Accessing the low-level hardware through the firmware is where the true elegance and in some cases complexity of using MicroPython begins. Given that the available boards differ, it should be no surprise that the low-level support in the firmware also differs. Thus, when planning MicroPython IOT projects, we must consider what we want to do and whether our board (and firmware) supports it. We also need to know what breakout boards and devices we want to connect to and if there are drivers or other libraries we can use to access them. In this case, most breakout boards with I2C or SPI interfaces will require some form of driver.

In this chapter, we explored some of the low-level support in the firmware and specialized support for the Pyboard and WiPy. As we discovered, this is where the code becomes very specialized. As we saw, it sometimes is a matter of choosing a different library to import, but sometimes the classes, functions, and even how to use the functions differs from one board to another.

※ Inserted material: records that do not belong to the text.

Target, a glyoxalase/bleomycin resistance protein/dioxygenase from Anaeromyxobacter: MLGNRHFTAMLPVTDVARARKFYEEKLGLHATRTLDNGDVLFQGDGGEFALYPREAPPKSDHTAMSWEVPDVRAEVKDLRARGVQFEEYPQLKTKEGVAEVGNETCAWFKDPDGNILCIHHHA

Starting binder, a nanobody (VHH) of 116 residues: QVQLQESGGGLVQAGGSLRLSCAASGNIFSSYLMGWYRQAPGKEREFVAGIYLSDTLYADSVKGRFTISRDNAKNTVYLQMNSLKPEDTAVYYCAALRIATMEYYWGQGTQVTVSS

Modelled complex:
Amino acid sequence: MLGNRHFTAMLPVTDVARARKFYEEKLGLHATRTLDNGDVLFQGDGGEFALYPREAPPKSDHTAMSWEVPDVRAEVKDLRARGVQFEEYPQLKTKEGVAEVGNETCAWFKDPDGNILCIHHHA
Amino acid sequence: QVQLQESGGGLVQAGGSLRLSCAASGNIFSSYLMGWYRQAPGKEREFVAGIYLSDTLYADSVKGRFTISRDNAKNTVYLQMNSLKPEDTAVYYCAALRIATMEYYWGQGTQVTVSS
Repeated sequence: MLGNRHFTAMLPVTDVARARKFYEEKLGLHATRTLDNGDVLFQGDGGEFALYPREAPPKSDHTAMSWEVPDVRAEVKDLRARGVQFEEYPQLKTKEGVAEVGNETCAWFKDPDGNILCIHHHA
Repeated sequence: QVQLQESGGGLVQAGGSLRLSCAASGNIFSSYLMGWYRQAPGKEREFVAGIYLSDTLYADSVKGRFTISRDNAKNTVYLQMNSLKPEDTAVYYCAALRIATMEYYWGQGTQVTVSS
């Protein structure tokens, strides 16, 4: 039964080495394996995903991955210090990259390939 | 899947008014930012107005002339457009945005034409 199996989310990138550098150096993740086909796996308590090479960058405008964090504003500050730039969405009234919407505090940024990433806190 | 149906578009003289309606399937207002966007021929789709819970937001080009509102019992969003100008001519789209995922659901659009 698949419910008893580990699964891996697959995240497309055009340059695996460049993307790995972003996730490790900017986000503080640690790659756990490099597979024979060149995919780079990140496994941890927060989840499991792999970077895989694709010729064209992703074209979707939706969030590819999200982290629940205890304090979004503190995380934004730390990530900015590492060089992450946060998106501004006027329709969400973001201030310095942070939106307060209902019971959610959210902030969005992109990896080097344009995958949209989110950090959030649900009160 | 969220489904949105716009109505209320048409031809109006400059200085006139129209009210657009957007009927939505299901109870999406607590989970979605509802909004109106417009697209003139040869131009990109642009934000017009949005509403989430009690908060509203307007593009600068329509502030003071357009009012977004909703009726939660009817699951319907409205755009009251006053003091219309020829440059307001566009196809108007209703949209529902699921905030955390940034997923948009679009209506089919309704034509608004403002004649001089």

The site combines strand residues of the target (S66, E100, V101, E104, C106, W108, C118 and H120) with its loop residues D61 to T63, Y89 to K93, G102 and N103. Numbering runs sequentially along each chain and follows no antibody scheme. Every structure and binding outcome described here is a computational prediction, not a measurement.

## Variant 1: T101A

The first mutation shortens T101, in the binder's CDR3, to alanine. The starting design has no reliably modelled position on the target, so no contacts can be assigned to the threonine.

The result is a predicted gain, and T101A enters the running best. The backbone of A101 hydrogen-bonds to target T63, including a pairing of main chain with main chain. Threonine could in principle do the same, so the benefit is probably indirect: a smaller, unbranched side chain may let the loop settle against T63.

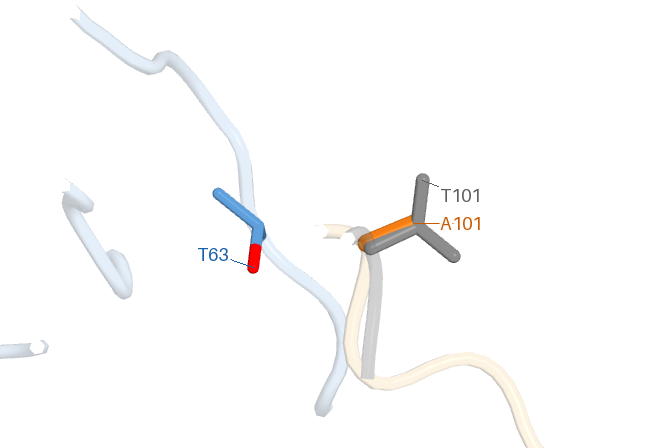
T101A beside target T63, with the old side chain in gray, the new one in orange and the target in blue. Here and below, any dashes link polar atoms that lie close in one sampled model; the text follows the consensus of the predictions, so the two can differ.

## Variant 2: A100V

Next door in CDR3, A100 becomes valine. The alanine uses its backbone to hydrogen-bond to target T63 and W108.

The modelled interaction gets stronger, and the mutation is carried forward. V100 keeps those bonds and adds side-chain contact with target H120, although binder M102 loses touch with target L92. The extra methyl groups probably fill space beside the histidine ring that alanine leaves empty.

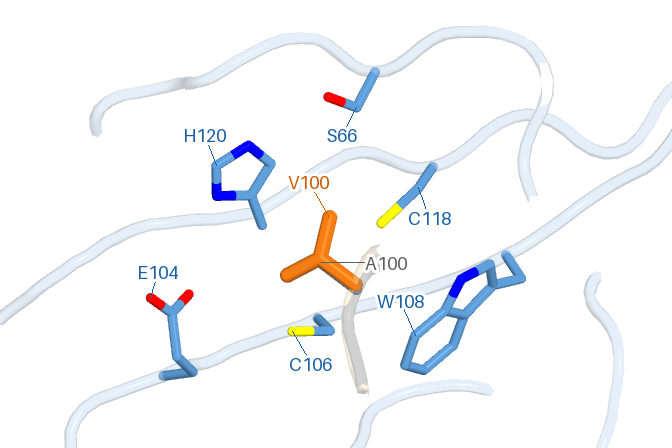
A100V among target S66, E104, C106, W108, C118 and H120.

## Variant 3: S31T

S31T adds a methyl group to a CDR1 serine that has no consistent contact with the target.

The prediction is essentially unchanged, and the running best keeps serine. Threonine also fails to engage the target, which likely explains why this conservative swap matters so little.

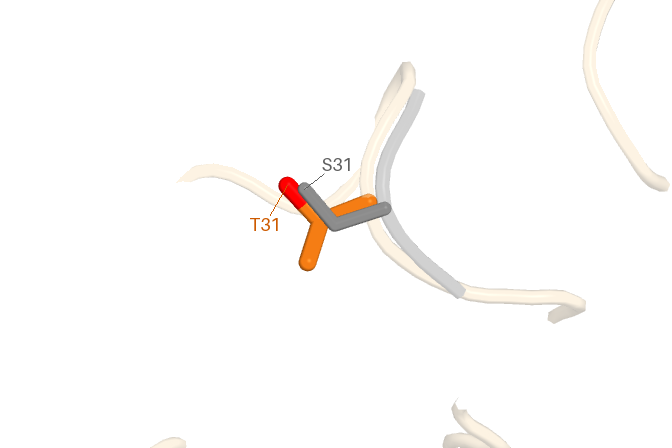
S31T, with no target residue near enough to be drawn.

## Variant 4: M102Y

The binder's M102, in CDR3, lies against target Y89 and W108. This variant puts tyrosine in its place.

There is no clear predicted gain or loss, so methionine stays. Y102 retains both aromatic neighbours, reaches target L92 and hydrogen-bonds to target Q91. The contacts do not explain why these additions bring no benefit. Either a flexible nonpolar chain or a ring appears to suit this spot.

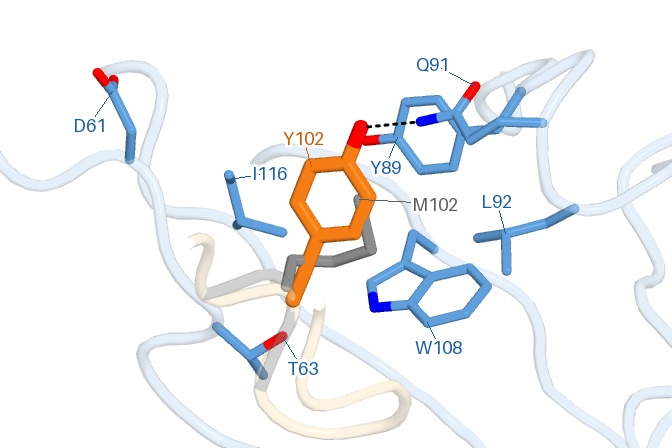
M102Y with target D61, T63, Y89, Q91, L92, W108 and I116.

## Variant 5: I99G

We also saw a lot of code in this chapter – more than any previous chapter. The examples in this chapter are meant to be examples for you to see how things are done rather than projects to implement on your own (although you’re welcome and encouraged to do so). We will see more hands-on projects with a greater level of detail in later chapters.

In the next chapter, we take a short detour in the form of a short tutorial on electronics. If you’ve never worked with electronics before, the next chapter will give you the information you need to complete the projects in this book and prepare you for an exciting new hobby – building MicroPython IOT projects!

Footnotes

3 Whenever you find yourself making functions for commonly used code, it is time to consider adding it to a library of your favorite functions to make the code available for all your programs as we discussed in Chapter 5.

4 No, I am not affiliated with either of these – merely a devoted fan and frequent return customer. Check them out!

5 But feel free if you are curious. If you do, you will see an interesting bit of code that demonstrates the addressability of I2C devices.